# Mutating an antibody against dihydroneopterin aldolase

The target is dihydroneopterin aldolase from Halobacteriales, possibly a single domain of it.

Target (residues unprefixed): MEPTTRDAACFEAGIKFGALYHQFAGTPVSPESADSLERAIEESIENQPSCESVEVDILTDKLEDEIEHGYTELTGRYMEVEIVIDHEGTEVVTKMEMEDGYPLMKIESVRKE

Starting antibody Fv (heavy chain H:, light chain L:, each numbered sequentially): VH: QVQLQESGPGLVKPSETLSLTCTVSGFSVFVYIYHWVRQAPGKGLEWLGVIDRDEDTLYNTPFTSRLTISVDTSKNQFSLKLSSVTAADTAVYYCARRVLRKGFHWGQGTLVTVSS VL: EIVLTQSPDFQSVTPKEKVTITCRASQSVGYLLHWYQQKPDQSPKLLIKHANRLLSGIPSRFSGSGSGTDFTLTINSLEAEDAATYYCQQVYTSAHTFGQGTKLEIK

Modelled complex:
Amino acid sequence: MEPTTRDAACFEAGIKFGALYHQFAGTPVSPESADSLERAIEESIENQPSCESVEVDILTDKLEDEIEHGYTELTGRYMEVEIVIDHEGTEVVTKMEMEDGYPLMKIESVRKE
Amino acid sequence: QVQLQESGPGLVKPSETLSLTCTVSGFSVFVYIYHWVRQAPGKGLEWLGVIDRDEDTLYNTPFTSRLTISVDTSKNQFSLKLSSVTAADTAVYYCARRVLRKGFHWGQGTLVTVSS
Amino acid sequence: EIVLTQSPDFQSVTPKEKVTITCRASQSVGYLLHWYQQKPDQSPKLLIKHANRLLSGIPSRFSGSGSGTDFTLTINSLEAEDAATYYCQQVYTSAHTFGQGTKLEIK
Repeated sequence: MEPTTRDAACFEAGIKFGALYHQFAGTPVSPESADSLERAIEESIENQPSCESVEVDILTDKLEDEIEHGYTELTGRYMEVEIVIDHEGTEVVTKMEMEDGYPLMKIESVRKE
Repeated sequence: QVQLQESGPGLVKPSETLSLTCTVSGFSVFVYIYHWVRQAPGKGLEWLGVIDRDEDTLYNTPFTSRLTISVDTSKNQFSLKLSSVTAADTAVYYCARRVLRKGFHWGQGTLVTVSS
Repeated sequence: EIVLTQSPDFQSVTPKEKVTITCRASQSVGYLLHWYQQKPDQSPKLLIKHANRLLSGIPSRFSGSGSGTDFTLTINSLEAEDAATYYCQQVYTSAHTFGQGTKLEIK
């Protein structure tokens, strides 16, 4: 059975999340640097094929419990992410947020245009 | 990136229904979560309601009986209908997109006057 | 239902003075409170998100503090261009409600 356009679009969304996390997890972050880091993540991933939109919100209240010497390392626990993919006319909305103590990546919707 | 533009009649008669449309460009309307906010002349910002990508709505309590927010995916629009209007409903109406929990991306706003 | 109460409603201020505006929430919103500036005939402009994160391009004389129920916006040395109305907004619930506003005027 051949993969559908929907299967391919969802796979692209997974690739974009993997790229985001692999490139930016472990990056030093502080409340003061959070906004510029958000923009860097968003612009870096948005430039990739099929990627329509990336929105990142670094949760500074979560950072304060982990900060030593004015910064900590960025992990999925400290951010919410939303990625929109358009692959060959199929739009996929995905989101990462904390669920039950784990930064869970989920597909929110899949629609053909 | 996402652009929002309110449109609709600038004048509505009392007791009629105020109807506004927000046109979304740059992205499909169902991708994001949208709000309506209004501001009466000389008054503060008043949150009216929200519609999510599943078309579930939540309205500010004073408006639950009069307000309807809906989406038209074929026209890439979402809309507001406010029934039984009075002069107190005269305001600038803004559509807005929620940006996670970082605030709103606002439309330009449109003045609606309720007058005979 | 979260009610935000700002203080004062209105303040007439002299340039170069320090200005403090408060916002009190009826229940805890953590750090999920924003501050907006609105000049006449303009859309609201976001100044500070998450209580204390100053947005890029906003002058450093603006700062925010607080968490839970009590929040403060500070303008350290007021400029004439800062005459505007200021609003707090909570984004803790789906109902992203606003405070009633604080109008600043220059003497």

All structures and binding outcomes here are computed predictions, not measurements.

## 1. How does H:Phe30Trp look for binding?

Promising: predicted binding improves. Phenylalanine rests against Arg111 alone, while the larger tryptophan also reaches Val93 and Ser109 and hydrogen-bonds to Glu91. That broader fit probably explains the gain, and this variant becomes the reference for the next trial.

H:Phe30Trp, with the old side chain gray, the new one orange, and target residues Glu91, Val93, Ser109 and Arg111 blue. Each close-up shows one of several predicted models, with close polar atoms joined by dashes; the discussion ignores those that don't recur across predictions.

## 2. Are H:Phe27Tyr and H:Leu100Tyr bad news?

____

• [What the exercise asks] Go through the entries and repeat each one exactly.

• [Answer space]
# Mutating an antibody against dihydroneopterin aldolase

The target is dihydroneopterin aldolase from Halobacteriales, possibly a single domain of it.

Target (residues unprefixed): MEPTTRDAACFEAGIKFGALYHQFAGTPVSPESADSLERAIEESIENQPSCESVEVDILTDKLEDEIEHGYTELTGRYMEVEIVIDHEGTEVVTKMEMEDGYPLMKIESVRKE

Starting antibody Fv (heavy chain H:, light chain L:, each numbered sequentially): VH: QVQLQESGPGLVKPSETLSLTCTVSGFSVFVYIYHWVRQAPGKGLEWLGVIDRDEDTLYNTPFTSRLTISVDTSKNQFSLKLSSVTAADTAVYYCARRVLRKGFHWGQGTLVTVSS VL: EIVLTQSPDFQSVTPKEKVTITCRASQSVGYLLHWYQQKPDQSPKLLIKHANRLLSGIPSRFSGSGSGTDFTLTINSLEAEDAATYYCQQVYTSAHTFGQGTKLEIK

Modelled complex:
Amino acid sequence: MEPTTRDAACFEAGIKFGALYHQFAGTPVSPESADSLERAIEESIENQPSCESVEVDILTDKLEDEIEHGYTELTGRYMEVEIVIDHEGTEVVTKMEMEDGYPLMKIESVRKE
Amino acid sequence: QVQLQESGPGLVKPSETLSLTCTVSGFSVFVYIYHWVRQAPGKGLEWLGVIDRDEDTLYNTPFTSRLTISVDTSKNQFSLKLSSVTAADTAVYYCARRVLRKGFHWGQGTLVTVSS
Amino acid sequence: EIVLTQSPDFQSVTPKEKVTITCRASQSVGYLLHWYQQKPDQSPKLLIKHANRLLSGIPSRFSGSGSGTDFTLTINSLEAEDAATYYCQQVYTSAHTFGQGTKLEIK
Repeated sequence: MEPTTRDAACFEAGIKFGALYHQFAGTPVSPESADSLERAIEESIENQPSCESVEVDILTDKLEDEIEHGYTELTGRYMEVEIVIDHEGTEVVTKMEMEDGYPLMKIESVRKE
Repeated sequence: QVQLQESGPGLVKPSETLSLTCTVSGFSVFVYIYHWVRQAPGKGLEWLGVIDRDEDTLYNTPFTSRLTISVDTSKNQFSLKLSSVTAADTAVYYCARRVLRKGFHWGQGTLVTVSS
Repeated sequence: EIVLTQSPDFQSVTPKEKVTITCRASQSVGYLLHWYQQKPDQSPKLLIKHANRLLSGIPSRFSGSGSGTDFTLTINSLEAEDAATYYCQQVYTSAHTFGQGTKLEIK
């Protein structure tokens, strides 16, 4: 059975999340640097094929419990992410947020245009 | 990136229904979560309601009986209908997109006057 | 239902003075409170998100503090261009409600 356009679009969304996390997890972050880091993540991933939109919100209240010497390392626990993919006319909305103590990546919707 | 533009009649008669449309460009309307906010002349910002990508709505309590927010995916629009209007409903109406929990991306706003 | 109460409603201020505006929430919103500036005939402009994160391009004389129920916006040395109305907004619930506003005027 051949993969559908929907299967391919969802796979692209997974690739974009993997790229985001692999490139930016472990990056030093502080409340003061959070906004510029958000923009860097968003612009870096948005430039990739099929990627329509990336929105990142670094949760500074979560950072304060982990900060030593004015910064900590960025992990999925400290951010919410939303990625929109358009692959060959199929739009996929995905989101990462904390669920039950784990930064869970989920597909929110899949629609053909 | 996402652009929002309110449109609709600038004048509505009392007791009629105020109807506004927000046109979304740059992205499909169902991708994001949208709000309506209004501001009466000389008054503060008043949150009216929200519609999510599943078309579930939540309205500010004073408006639950009069307000309807809906989406038209074929026209890439979402809309507001406010029934039984009075002069107190005269305001600038803004559509807005929620940006996670970082605030709103606002439309330009449109003045609606309720007058005979 | 979260009610935000700002203080004062209105303040007439002299340039170069320090200005403090408060916002009190009826229940805890953590750090999920924003501050907006609105000049006449303009859309609201976001100044500070998450209580204390100053947005890029906003002058450093603006700062925010607080968490839970009590929040403060500070303008350290007021400029004439800062005459505007200021609003707090909570984004803790789906109902992203606003405070009633604080109008600043220059003497």

All structures and binding outcomes here are computed predictions, not measurements.

## 1. How does H:Phe30Trp look for binding?

Promising: predicted binding improves. Phenylalanine rests against Arg111 alone, while the larger tryptophan also reaches Val93 and Ser109 and hydrogen-bonds to Glu91. That broader fit probably explains the gain, and this variant becomes the reference for the next trial.

H:Phe30Trp, with the old side chain gray, the new one orange, and target residues Glu91, Val93, Ser109 and Arg111 blue. Each close-up shows one of several predicted models, with close polar atoms joined by dashes; the discussion ignores those that don't recur across predictions.

## 2. Are H:Phe27Tyr and H:Leu100Tyr bad news?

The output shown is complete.